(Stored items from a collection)

----------

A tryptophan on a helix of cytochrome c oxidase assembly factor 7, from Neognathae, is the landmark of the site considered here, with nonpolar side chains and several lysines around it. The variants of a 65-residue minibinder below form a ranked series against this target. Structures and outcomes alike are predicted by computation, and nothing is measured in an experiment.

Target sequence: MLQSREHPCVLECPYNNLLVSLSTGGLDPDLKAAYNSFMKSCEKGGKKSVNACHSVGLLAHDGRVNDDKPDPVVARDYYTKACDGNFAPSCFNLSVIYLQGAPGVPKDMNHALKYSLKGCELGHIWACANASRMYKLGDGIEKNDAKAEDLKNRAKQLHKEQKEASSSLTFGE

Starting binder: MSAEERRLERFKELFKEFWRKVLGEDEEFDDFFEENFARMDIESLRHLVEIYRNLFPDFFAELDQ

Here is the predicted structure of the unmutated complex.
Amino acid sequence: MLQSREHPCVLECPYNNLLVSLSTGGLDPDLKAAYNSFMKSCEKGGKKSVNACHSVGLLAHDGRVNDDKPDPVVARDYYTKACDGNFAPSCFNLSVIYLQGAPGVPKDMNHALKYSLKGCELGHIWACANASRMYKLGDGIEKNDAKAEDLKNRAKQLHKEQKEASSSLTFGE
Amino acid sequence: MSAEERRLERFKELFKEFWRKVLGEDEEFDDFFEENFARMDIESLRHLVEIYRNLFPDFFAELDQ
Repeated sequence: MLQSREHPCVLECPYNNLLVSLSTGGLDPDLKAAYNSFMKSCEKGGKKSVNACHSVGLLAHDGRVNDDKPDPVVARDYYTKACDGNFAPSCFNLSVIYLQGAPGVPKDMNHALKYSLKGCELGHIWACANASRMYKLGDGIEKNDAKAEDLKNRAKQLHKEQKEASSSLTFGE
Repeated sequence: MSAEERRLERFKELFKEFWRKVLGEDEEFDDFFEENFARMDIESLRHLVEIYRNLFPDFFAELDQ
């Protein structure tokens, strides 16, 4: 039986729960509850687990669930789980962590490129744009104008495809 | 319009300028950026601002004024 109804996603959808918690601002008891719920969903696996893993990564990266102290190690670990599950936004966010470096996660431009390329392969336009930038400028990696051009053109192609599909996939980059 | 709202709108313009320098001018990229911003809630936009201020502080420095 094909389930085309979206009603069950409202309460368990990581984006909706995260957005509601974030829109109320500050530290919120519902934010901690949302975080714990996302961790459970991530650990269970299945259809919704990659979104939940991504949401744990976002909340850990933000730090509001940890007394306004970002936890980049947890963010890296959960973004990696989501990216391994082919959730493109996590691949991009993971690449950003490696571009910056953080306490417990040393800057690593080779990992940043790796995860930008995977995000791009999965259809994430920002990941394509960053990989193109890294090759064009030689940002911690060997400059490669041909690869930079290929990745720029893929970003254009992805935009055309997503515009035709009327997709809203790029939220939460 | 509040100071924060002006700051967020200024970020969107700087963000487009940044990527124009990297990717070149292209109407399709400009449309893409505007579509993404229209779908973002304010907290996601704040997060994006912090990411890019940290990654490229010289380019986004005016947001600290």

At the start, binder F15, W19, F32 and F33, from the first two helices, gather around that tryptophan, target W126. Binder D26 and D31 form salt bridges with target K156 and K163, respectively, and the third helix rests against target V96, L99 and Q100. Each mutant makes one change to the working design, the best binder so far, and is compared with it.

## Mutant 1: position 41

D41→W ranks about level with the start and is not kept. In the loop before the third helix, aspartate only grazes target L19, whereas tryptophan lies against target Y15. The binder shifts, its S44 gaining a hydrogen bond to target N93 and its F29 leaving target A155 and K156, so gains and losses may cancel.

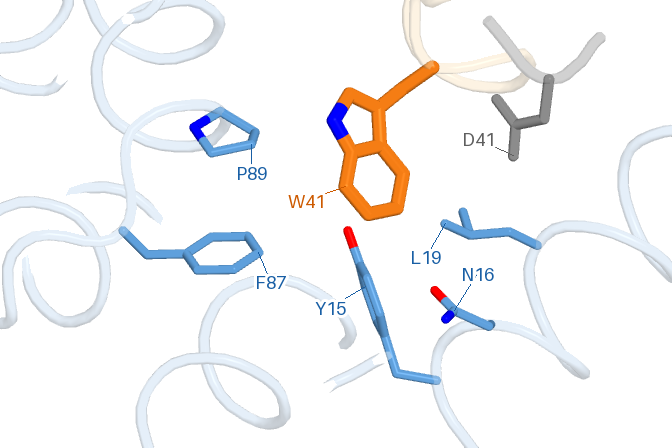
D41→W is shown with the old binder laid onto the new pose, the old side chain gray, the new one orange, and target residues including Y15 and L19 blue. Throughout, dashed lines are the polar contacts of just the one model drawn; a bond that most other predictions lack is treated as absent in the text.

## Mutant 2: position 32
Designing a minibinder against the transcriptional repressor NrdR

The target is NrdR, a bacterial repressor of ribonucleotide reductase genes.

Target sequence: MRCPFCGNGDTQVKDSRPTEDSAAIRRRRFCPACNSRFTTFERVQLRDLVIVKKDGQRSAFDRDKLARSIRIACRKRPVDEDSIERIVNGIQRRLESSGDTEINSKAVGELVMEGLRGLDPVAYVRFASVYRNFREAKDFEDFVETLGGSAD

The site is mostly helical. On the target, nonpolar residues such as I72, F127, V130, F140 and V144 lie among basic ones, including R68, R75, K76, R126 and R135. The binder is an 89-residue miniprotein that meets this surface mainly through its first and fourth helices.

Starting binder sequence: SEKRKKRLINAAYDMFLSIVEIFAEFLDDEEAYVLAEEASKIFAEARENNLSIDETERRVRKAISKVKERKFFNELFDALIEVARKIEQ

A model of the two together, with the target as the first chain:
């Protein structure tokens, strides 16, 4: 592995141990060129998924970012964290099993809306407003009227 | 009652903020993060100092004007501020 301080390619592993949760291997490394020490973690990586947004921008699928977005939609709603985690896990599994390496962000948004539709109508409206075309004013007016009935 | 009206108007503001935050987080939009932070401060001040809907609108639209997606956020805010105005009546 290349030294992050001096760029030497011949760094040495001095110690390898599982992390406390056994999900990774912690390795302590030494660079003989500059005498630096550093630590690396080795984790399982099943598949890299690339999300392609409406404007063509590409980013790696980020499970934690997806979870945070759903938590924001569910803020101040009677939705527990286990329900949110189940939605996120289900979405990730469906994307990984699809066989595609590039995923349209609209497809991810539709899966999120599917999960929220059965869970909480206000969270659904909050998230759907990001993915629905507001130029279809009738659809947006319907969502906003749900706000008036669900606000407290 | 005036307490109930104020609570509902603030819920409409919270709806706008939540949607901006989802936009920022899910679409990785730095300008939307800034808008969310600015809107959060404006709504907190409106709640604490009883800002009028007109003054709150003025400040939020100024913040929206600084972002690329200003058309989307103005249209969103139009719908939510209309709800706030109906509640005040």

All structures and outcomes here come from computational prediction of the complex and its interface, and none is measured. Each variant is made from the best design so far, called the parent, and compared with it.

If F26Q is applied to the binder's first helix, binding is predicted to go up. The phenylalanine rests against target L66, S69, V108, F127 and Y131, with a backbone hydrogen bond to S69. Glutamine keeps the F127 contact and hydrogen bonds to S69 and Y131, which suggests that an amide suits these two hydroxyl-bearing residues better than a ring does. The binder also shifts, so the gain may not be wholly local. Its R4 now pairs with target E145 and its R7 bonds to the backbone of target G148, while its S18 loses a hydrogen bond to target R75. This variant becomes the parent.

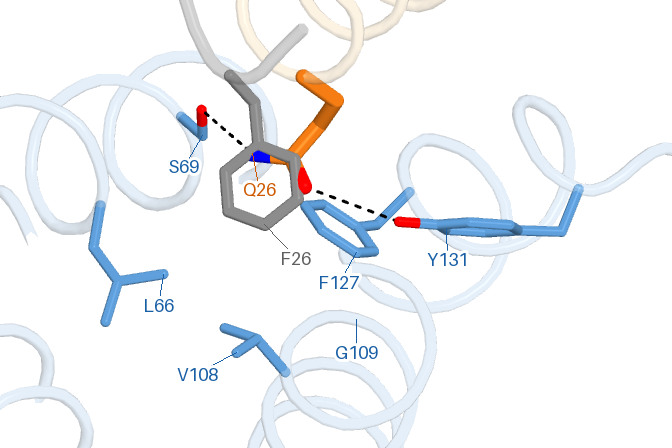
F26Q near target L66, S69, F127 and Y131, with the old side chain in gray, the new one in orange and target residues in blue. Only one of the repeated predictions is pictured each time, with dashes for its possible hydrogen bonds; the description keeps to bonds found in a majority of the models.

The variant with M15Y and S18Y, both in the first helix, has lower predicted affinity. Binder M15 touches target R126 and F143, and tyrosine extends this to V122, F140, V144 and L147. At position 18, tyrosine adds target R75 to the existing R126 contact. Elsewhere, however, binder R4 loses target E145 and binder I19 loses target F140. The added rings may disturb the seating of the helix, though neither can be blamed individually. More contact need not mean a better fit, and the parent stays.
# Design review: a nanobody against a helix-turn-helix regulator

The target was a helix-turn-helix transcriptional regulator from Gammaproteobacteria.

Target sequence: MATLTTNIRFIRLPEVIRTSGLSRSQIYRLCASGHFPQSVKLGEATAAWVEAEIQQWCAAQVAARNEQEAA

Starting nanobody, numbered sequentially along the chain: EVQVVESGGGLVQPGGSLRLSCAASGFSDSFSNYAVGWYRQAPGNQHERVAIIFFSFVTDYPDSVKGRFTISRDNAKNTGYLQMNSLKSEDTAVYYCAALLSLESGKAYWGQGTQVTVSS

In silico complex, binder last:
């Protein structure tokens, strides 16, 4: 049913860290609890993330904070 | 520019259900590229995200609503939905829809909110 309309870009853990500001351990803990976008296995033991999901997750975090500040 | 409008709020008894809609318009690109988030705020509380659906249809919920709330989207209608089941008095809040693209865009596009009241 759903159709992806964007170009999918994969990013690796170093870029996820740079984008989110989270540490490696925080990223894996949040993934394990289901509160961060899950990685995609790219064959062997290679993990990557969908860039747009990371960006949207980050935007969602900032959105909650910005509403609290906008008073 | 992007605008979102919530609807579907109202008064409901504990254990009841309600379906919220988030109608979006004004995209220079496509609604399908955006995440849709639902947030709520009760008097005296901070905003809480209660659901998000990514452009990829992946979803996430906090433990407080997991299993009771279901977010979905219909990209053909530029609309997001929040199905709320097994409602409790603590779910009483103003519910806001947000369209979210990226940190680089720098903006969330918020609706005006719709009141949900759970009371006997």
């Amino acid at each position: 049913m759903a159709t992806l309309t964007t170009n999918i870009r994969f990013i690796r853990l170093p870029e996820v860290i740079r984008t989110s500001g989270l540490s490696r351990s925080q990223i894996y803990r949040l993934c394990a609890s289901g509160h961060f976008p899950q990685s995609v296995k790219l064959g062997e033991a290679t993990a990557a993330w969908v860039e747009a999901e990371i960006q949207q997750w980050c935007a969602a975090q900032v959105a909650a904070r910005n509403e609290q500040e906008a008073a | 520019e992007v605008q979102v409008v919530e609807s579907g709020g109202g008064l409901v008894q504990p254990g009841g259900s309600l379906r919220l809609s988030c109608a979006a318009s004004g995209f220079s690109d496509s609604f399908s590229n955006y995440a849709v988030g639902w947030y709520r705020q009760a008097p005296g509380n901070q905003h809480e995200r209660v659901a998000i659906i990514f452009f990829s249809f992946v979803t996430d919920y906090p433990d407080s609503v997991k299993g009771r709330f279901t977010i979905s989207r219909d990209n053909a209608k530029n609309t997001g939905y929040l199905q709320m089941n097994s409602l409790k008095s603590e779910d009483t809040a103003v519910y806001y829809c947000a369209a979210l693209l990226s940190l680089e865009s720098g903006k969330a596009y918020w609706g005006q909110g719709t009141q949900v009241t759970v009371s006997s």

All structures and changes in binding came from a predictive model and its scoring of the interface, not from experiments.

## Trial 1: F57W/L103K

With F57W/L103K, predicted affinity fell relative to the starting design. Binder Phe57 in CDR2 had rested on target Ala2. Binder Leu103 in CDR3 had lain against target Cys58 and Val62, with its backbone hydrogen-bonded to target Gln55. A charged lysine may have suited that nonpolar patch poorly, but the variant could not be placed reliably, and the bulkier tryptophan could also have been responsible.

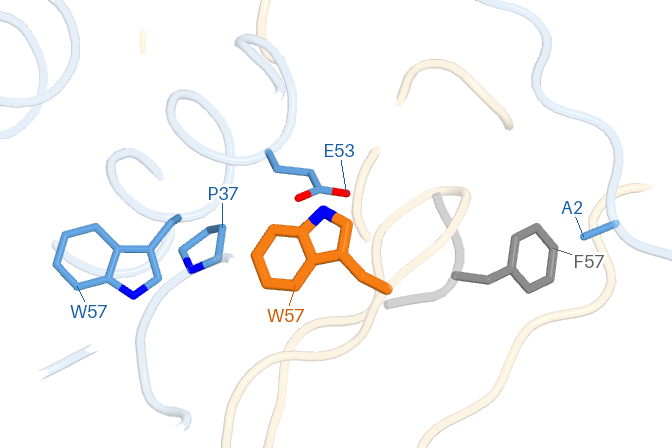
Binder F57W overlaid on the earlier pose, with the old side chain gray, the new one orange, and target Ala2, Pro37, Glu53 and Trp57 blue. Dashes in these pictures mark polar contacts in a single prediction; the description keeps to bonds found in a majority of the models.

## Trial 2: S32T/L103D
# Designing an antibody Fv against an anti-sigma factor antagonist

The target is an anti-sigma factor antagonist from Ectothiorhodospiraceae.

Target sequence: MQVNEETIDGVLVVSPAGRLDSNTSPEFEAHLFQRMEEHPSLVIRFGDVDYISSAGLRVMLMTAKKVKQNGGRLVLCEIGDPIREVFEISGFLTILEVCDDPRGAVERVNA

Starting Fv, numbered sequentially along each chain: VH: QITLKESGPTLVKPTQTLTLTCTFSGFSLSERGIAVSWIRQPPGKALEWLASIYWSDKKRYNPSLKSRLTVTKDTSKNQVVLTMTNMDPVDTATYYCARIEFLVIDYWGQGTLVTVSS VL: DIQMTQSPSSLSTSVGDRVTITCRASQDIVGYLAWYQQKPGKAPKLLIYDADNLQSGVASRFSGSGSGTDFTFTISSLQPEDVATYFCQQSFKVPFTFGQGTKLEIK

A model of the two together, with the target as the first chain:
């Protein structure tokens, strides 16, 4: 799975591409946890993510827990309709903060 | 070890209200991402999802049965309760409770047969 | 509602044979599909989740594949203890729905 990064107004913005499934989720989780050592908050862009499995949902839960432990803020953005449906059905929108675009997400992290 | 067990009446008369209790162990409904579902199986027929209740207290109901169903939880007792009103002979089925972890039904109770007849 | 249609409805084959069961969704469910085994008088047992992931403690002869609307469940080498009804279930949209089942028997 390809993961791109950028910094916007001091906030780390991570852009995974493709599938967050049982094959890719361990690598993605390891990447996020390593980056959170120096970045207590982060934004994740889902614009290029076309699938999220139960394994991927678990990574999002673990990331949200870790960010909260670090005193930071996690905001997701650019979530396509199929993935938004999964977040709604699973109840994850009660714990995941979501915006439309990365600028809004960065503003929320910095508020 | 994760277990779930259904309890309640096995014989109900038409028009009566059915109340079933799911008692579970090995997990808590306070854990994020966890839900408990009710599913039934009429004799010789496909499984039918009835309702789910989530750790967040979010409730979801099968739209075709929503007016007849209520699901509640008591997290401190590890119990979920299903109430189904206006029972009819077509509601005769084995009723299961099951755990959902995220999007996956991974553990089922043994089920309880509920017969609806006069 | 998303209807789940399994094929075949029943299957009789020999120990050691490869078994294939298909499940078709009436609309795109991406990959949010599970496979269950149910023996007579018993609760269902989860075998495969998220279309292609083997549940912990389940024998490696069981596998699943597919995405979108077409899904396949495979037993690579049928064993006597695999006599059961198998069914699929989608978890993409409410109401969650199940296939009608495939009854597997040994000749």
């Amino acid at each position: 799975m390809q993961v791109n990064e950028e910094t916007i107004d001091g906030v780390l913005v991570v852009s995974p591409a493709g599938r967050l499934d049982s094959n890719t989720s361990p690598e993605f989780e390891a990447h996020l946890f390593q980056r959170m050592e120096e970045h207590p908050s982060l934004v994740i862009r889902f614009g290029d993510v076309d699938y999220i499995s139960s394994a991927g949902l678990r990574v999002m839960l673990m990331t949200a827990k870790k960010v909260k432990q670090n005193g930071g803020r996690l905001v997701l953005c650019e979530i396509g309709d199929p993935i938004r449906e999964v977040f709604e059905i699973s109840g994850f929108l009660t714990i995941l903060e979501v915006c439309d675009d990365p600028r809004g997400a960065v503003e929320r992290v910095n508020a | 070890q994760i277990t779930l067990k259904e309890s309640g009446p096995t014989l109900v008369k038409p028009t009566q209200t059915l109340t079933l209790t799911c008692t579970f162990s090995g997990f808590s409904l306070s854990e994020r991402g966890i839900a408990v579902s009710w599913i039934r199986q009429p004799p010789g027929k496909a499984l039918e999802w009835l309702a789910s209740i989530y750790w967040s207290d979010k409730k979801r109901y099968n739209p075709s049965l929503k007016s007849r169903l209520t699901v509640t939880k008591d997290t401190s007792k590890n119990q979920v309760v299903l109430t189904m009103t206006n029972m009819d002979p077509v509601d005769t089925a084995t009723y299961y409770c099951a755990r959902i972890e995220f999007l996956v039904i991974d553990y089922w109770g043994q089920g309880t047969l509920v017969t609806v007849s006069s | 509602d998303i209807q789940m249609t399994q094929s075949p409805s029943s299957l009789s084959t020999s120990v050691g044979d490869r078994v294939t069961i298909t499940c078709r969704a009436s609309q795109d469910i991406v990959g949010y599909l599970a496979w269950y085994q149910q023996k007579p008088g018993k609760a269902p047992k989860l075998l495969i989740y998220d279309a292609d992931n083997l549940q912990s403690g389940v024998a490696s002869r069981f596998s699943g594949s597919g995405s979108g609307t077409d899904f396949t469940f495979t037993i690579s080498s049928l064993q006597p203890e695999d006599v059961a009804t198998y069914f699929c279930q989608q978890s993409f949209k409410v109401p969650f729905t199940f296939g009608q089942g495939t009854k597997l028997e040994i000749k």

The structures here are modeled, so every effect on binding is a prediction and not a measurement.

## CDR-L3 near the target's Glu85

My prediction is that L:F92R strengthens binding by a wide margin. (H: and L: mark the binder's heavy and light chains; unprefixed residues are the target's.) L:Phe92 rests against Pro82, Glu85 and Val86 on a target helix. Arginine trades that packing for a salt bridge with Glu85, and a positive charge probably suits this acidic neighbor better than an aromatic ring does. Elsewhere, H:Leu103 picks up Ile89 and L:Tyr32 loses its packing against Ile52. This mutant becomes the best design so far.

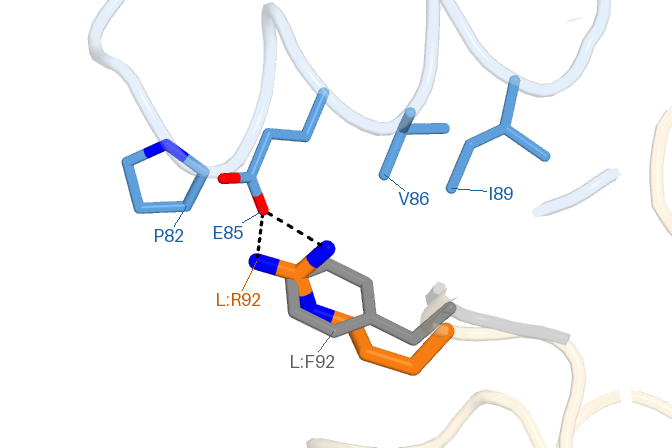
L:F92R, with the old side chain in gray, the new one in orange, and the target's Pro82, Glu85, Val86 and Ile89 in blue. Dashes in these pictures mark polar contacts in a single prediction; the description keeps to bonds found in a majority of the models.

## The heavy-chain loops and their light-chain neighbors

----------

### ACTIVITY
Would you please copy all lines in the data that contain the word "does"?

### ANSWER AREA
If F26Q is applied to the binder's first helix, binding is predicted to go up. The phenylalanine rests against target L66, S69, V108, F127 and Y131, with a backbone hydrogen bond to S69. Glutamine keeps the F127 contact and hydrogen bonds to S69 and Y131, which suggests that an amide suits these two hydroxyl-bearing residues better than a ring does. The binder also shifts, so the gain may not be wholly local. Its R4 now pairs with target E145 and its R7 bonds to the backbone of target G148, while its S18 loses a hydrogen bond to target R75. This variant becomes the parent.
My prediction is that L:F92R strengthens binding by a wide margin. (H: and L: mark the binder's heavy and light chains; unprefixed residues are the target's.) L:Phe92 rests against Pro82, Glu85 and Val86 on a target helix. Arginine trades that packing for a salt bridge with Glu85, and a positive charge probably suits this acidic neighbor better than an aromatic ring does. Elsewhere, H:Leu103 picks up Ile89 and L:Tyr32 loses its packing against Ile52. This mutant becomes the best design so far.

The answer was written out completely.